TRY IT: Return each line in the records below that includes "measured".

Top of DATA LISTING

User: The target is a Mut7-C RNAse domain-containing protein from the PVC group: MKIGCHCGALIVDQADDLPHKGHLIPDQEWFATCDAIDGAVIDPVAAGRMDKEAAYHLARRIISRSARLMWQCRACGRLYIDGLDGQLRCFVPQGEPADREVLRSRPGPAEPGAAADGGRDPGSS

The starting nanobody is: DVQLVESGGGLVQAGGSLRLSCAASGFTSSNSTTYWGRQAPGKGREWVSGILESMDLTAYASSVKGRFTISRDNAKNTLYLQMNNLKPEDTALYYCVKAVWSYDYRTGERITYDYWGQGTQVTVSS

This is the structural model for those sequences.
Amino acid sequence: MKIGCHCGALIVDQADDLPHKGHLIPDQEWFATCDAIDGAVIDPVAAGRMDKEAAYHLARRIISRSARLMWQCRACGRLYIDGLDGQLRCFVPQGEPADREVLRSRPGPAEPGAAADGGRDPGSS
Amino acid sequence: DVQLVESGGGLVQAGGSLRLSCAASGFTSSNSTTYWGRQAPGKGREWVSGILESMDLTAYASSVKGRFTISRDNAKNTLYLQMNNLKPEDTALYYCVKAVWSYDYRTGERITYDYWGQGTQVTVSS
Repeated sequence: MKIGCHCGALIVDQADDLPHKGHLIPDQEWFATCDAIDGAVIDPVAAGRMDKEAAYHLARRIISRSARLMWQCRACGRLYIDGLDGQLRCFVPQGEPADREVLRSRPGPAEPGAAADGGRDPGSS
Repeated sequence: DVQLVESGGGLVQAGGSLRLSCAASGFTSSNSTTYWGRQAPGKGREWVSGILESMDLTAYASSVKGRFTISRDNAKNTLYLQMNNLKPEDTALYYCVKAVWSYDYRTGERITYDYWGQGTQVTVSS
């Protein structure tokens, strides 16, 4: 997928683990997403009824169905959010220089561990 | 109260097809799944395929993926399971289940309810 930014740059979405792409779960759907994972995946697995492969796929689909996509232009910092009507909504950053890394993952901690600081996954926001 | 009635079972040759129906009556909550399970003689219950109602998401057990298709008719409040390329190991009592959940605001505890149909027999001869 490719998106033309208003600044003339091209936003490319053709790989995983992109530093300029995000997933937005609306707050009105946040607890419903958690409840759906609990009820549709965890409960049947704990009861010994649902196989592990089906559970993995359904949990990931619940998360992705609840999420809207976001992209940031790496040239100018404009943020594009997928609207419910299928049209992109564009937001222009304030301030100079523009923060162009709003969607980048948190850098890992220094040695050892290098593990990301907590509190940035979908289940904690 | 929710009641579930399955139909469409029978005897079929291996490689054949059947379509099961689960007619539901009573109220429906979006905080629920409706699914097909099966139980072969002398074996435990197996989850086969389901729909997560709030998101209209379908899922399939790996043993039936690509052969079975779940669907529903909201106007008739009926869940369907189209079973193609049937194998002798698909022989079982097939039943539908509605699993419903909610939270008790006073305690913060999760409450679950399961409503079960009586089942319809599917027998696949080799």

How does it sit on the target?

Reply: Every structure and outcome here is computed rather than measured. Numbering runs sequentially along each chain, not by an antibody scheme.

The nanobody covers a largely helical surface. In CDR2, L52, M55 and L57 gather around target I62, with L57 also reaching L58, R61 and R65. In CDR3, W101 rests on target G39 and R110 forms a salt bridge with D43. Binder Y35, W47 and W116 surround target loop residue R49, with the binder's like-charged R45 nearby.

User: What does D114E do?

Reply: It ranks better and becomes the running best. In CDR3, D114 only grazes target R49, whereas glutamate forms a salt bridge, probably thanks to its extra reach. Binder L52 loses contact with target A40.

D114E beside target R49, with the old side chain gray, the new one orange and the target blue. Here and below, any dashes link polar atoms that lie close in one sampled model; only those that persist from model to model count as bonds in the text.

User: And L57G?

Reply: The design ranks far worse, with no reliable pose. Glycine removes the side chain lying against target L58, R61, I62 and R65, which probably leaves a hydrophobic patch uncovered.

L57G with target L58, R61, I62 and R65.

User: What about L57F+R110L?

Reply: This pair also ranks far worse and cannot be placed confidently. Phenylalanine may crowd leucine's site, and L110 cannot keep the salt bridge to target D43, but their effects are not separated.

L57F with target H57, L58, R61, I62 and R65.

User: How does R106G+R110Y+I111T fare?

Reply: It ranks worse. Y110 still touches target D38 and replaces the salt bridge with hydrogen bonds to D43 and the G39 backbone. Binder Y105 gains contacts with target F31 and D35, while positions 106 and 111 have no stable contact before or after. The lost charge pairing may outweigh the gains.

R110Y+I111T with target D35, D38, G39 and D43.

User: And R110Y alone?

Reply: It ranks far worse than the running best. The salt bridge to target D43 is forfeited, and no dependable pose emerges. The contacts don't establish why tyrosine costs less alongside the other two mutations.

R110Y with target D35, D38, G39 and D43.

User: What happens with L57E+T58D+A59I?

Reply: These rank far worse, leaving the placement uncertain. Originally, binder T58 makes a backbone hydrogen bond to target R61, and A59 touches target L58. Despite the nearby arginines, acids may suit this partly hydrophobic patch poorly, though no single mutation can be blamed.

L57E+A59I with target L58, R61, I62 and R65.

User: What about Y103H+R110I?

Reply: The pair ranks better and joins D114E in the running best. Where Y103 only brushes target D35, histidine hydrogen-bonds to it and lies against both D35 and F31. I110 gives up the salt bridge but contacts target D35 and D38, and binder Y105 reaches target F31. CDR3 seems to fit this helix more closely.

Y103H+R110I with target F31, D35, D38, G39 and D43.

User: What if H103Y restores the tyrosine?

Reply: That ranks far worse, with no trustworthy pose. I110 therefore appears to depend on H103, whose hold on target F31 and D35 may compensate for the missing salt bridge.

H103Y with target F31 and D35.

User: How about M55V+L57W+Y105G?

Bottom of DATA LISTING
Top of DATA LISTING

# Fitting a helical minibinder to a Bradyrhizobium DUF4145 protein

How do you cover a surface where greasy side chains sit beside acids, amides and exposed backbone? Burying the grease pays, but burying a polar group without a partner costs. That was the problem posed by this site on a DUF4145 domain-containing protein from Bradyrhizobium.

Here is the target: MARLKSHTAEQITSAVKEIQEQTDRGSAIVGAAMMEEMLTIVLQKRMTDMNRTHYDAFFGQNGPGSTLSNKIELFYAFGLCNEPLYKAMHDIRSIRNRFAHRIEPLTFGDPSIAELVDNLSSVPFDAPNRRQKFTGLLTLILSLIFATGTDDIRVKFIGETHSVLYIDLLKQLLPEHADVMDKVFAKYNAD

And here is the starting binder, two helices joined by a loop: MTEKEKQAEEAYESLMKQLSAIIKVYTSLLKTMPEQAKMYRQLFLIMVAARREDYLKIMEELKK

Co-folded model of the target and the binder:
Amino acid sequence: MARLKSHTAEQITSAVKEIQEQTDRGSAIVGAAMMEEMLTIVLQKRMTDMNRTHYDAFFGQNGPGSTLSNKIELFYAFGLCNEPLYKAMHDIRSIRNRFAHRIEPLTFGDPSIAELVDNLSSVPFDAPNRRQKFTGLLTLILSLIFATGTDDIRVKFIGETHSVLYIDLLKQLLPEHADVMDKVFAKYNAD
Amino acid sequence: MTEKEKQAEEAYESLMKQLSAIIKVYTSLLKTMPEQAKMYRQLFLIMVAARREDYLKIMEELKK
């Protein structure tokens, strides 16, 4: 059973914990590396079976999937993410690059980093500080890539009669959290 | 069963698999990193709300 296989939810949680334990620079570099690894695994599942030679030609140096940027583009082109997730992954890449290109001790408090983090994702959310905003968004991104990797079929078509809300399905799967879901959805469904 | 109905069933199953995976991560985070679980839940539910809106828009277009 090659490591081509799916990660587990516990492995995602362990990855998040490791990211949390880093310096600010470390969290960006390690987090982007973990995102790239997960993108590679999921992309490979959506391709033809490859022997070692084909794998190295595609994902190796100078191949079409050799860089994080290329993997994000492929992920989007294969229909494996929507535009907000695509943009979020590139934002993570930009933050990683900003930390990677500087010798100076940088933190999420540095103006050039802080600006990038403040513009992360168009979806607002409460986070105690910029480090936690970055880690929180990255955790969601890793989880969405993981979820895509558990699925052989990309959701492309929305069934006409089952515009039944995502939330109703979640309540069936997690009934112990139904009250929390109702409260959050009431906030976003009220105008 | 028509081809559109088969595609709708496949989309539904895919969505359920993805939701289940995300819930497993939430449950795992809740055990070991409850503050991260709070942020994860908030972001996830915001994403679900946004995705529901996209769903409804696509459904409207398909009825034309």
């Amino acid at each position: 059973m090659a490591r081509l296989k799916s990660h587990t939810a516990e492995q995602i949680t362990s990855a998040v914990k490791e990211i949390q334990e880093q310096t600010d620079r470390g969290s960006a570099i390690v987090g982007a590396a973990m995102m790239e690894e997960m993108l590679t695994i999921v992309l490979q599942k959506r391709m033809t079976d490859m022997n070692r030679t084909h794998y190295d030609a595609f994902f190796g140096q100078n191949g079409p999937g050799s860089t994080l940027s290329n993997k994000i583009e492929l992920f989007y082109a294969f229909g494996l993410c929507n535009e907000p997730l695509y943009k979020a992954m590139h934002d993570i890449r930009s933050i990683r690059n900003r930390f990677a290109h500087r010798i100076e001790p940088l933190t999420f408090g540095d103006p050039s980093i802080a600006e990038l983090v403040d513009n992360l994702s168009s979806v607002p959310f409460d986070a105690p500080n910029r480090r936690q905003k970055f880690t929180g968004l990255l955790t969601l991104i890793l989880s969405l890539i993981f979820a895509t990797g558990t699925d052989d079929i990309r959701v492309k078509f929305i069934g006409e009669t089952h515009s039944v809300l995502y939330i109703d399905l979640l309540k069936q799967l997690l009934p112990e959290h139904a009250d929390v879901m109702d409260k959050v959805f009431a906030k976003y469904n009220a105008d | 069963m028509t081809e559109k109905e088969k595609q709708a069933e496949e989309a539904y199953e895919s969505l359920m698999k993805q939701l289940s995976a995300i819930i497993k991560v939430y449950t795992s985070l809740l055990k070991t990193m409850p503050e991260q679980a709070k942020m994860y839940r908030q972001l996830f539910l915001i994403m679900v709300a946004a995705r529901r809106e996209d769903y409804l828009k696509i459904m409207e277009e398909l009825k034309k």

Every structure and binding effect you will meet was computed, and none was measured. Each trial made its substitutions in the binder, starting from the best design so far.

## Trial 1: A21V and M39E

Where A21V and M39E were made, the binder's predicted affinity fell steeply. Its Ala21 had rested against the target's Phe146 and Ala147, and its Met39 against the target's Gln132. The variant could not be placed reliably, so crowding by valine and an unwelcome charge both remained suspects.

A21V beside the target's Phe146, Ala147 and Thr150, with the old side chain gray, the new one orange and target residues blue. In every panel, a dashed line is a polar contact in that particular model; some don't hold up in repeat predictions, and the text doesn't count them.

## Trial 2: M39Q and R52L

Bottom of DATA LISTING

TASK SOLUTION:
Reply: Every structure and outcome here is computed rather than measured. Numbering runs sequentially along each chain, not by an antibody scheme.
Every structure and binding effect you will meet was computed, and none was measured. Each trial made its substitutions in the binder, starting from the best design so far.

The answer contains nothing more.